Tzintzún Ramirez has the support of a range of progressive organizations, including the Communications Workers of America, the Working Families Party, and the Center for Popular Democracy, as well as Representatives Alexandria Ocasio-Cortez (D-NY) and Joaquin Castro (D-TX). In her race for second place, her leading opponents are state Senator Royce West of Dallas and Houston City Council member Amanda Edwards, who each has a base of support in their respective cities. Former Congressman Chris Bell of Houston is also a factor.
While Tzintzún Ramirez has seen her polling inch upward, she’s one of five Latinos seeking the seat, and the entire contest hasn’t drawn much attention around the state, save for Hegar’s ad campaign. As Schumer’s anointed candidate, Hegar has raised vastly more money than her rivals. This is something that’s been replicated across the country; as progressives focused on the presidential primary, Schumer has had a relatively free hand to select the centrist, largely inoffensive candidates he’ll use to try to flip the Senate.

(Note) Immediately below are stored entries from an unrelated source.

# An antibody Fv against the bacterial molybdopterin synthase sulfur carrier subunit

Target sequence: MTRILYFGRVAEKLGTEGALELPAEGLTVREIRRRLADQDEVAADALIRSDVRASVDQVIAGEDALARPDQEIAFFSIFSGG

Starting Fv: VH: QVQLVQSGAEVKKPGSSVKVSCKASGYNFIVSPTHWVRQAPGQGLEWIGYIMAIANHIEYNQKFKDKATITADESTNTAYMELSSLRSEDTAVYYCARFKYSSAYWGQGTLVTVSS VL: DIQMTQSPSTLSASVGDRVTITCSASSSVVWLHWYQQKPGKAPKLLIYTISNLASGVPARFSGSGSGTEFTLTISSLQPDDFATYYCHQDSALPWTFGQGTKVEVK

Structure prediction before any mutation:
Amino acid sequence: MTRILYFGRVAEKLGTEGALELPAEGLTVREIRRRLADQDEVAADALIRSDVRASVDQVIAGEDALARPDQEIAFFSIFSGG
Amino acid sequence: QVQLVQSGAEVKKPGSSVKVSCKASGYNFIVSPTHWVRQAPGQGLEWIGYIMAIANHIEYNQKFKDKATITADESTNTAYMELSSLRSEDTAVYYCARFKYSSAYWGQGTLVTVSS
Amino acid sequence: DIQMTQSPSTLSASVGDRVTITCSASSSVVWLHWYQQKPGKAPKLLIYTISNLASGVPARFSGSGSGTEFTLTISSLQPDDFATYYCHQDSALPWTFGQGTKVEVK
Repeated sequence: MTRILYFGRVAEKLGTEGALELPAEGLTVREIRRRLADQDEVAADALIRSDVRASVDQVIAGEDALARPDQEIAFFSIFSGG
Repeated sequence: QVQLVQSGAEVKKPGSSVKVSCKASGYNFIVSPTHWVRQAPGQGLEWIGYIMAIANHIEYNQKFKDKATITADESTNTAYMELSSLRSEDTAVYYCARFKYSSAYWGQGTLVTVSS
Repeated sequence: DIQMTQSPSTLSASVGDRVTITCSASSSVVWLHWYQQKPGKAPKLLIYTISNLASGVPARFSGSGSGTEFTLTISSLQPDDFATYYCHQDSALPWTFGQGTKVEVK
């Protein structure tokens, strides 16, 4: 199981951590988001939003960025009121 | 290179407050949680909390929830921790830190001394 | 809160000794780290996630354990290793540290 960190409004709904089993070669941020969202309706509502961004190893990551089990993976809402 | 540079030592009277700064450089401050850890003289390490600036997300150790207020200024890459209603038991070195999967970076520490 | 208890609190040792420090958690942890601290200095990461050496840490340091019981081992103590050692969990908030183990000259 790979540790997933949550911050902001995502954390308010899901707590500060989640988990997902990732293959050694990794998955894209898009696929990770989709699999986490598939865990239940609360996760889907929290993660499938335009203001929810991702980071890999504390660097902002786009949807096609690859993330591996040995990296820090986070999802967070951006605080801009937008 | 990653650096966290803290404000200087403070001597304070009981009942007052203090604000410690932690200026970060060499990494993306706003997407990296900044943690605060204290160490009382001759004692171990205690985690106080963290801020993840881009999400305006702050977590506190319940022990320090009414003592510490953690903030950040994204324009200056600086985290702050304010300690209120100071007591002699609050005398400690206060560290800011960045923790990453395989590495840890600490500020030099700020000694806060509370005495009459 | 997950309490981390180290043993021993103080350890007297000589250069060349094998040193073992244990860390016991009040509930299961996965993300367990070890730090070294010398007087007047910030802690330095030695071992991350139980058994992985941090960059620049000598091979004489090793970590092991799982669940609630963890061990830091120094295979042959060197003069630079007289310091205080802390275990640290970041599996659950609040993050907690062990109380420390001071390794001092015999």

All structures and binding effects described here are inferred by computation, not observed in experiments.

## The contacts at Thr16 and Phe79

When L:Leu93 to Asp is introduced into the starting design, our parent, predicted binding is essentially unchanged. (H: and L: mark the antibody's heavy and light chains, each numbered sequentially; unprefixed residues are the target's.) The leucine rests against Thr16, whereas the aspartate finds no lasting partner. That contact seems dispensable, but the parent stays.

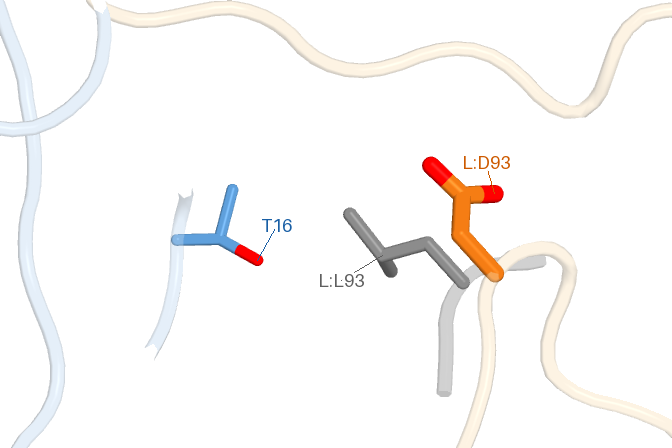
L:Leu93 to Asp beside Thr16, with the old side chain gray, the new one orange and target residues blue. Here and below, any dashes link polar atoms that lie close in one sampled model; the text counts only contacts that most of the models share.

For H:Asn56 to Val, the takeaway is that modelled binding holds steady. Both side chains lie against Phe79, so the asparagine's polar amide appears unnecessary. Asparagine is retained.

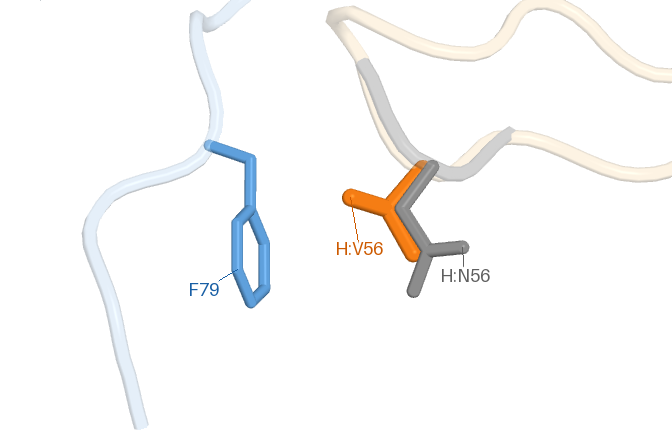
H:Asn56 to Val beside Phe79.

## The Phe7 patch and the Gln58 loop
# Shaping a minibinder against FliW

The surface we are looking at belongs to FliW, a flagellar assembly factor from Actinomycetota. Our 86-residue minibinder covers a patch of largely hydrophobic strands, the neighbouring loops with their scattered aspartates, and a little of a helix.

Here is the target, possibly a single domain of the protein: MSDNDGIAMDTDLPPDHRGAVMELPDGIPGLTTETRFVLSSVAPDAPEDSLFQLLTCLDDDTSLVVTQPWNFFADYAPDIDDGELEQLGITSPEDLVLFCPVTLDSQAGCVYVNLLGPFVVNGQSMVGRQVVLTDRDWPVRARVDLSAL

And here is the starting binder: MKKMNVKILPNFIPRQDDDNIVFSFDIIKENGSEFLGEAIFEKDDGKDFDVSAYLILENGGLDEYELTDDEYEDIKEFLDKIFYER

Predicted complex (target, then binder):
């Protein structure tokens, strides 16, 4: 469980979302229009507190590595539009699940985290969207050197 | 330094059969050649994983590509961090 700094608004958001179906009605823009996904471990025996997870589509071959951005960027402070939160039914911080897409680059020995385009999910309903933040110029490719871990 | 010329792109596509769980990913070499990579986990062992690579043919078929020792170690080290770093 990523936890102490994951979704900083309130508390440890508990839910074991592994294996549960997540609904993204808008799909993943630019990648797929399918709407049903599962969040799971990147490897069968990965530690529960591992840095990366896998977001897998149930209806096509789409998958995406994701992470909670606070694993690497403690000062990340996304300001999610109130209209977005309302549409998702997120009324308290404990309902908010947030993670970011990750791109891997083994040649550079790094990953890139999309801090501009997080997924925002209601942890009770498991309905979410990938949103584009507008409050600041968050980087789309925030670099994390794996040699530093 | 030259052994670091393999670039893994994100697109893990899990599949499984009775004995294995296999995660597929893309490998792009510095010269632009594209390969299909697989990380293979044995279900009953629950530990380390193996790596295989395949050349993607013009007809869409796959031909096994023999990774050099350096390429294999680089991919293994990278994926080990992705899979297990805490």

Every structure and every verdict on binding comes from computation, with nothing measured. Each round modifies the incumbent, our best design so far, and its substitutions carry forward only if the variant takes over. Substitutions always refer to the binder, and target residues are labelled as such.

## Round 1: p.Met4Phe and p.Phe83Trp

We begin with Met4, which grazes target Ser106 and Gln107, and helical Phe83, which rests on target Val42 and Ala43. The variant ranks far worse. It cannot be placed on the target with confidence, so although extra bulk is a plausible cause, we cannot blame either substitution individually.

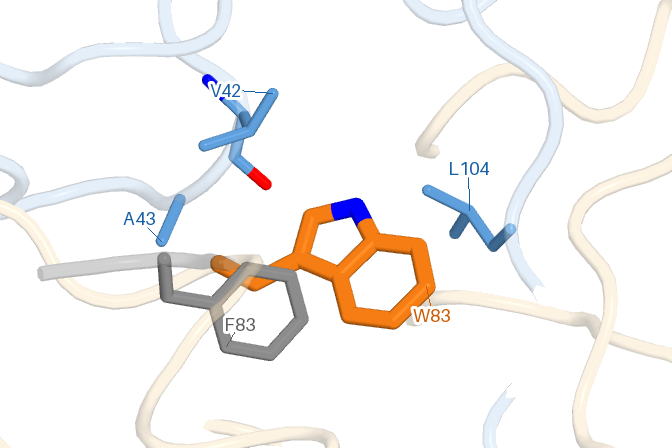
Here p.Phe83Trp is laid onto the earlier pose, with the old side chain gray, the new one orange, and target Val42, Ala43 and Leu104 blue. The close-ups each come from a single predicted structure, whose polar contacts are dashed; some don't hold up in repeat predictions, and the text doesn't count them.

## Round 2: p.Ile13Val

If Tzintzún Ramirez is to squeak into second, she may do it on Sanders’s coattails. A mid-February poll from the Hobby School of Public Affairs at the University of Houston shows her to be the clear favorite of Sanders supporters, with 42 percent of their backing against Hegar’s 12 percent. A May runoff between Hegar and Tzintzún Ramirez would be a clear test pitting two visions and two strategies for the future of Democratic politics against each other, and opening a window on the future of the Lone Star State.